このうち、系図を参考にすると、高師秀の尾張守家の系統が高一族の嫡流として、高師宣まで続いたことになる。
室町時代中期の高一族の当主は、高師為である。なお、そこに至るまでにもはやだれが当主だったかもよくわからないレベルで、高一族は凋落していた。文安年中御番帳に記された高次郎は、おそらく永享2年(1430年)の「山城醍醐寺文書」に登場する、高尾張次郎の息子である。息子の高次郎が系図から高師為とされるのだが、父親の名前は一次史料から高師光と推定されており、『尊卑分脈』の系図とは全く合わない。
文明5年(1473年)に高尾張守跡、つまり息子と思われる高師繁が、足利義尚から太刀を受け取っている。さらに足利義教の33回忌には高尾張守が寄進しているため、別に高師為が死んだわけでもないようだ。なお、『政所賦銘引付』によると、文明6年(1474年)に高尾張守師為の借銭の未返済が山内首藤貞通から幕府に訴えられており、応仁の乱の混乱もあり、少しずつ高一族も苦境に陥りつつあった。
なお、高師為は、長命だったようで、『長門小早川家文書』によると、明応元年(1492年)に遠い親戚の彦部次郎左衛門尉の近江入国を祝っている。
ただし、その息子の高師繁に至っては、もはや何も分からず、いきなりこの人物に飛んでしまう。
最期の高一族・高師宣
永正6年(1509年)5月21日に、『伊勢家書』によれば、吉良邸で高孫次郎が犬追物を取り仕切った。この高孫次郎は『下津屋信秀他二十九名連名書』を見た限りでは、奉公衆の四番は足利義稙を裏切りませんという書状を出しており、そこから師宣という諱であることも分かる。
実はこの高師宣という名前は『尊卑分脈』にも記載があり、高師繁の甥で養子入りした人物であるため、おそらくそうだったのだろう(いや、わからないけど)。なお、『守光公記』によると、永正14年(1517年)10月2日の足利義稙の湯治に、走衆・高孫二郎が加わっている。
しかし、その後足利義晴についたようで、『室町幕府申次覚書』によると、永正17年(1520年)に刑部大輔に任じられているが、この任官は、遠い親戚の彦部晴直の伊豆守任官と同日であり、戦国時代に至っても高一族嫡流の当主として分家と括られる存在だったことがわかる。

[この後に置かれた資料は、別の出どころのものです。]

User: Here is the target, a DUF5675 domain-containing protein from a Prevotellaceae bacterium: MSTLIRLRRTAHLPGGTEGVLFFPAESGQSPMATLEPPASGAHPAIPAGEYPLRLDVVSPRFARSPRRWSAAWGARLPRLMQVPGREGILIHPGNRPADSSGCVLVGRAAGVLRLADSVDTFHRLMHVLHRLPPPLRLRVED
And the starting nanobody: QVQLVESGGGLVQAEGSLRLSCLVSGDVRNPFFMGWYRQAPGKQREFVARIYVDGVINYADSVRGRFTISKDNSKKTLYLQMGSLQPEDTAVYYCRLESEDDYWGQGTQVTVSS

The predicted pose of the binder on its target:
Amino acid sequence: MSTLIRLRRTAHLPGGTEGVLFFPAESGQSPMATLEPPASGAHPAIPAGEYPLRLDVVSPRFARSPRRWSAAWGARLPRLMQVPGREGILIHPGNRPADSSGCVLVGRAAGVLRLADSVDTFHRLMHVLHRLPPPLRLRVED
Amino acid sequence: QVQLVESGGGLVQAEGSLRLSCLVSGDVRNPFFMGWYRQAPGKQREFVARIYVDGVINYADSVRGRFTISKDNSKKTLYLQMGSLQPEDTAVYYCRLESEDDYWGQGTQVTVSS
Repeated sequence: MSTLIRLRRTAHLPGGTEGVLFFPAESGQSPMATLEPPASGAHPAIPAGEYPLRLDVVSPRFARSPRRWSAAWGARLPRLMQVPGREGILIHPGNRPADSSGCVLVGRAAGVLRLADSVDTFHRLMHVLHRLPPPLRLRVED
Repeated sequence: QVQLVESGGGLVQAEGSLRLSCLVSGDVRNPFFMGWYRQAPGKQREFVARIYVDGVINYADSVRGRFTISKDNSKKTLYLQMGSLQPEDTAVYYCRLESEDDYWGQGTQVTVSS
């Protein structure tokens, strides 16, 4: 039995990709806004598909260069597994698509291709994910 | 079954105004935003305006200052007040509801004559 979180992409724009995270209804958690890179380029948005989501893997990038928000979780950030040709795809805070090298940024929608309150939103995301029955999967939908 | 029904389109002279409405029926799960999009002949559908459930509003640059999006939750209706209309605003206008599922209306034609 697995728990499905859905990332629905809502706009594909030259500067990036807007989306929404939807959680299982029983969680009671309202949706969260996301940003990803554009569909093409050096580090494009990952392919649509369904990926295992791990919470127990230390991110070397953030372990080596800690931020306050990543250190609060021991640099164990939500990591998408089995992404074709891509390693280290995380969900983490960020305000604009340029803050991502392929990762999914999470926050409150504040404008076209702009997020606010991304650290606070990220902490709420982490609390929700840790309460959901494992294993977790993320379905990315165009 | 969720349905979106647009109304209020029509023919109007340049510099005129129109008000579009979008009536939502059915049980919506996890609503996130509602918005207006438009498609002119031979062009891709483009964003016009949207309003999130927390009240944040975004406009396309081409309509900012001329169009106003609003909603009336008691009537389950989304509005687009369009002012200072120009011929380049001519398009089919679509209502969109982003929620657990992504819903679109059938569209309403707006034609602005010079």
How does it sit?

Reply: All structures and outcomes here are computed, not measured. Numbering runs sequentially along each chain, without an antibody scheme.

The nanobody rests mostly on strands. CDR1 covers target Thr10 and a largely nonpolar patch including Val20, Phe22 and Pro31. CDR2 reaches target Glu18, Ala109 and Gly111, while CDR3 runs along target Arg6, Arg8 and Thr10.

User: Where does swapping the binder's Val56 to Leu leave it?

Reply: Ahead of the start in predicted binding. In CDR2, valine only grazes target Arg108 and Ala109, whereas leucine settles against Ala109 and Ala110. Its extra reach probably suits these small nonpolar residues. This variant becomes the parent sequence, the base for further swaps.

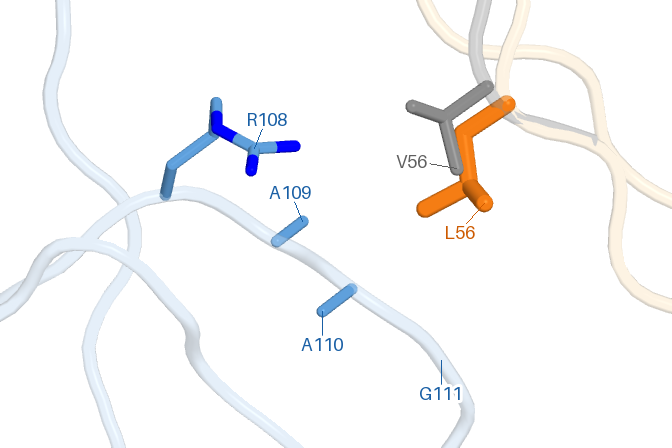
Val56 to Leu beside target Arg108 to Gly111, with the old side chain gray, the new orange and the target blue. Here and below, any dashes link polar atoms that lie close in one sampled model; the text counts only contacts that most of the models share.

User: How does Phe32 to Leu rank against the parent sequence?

なお、『後法成寺関白日記』の天文5年(1536年)1月20日の条と、『大館常興日記』の天文9年(1540年)7月7日の条から、越後守に転じたことがわかる。
続いて、天文11年(1542年)1月8日の『言継卿記』、『室町幕府申次覚書』の天文15年(1546年)8月4日の足利義輝の叙爵祝いの場面に高和泉守が登場し、さらに和泉守に転じたことがわかる。
天文22年(1553年)1月11日には奉公衆・高伊予守が登場し、さらに伊予守に転じた。つまり、刑部大輔→越後守→和泉守→伊予守と、割とコロコロと官途を変える人物だったようだ。
以後『足利季世記』のコピペで永禄の変で死んだと書かれがちだが、一次史料の『言継卿記』等の犠牲者一覧にいないように、これは間違いである。実際は足利義栄方の、おそらく大館輝光の記した『永禄十一年日記』に高師宣が登場し、彼は足利義栄に転身したのである。
ただし、これが彼の登場する最後の出番であり、以後いわゆる鞆幕府にいる高五郎次郎も、どのような系譜の存在かは全くわからない。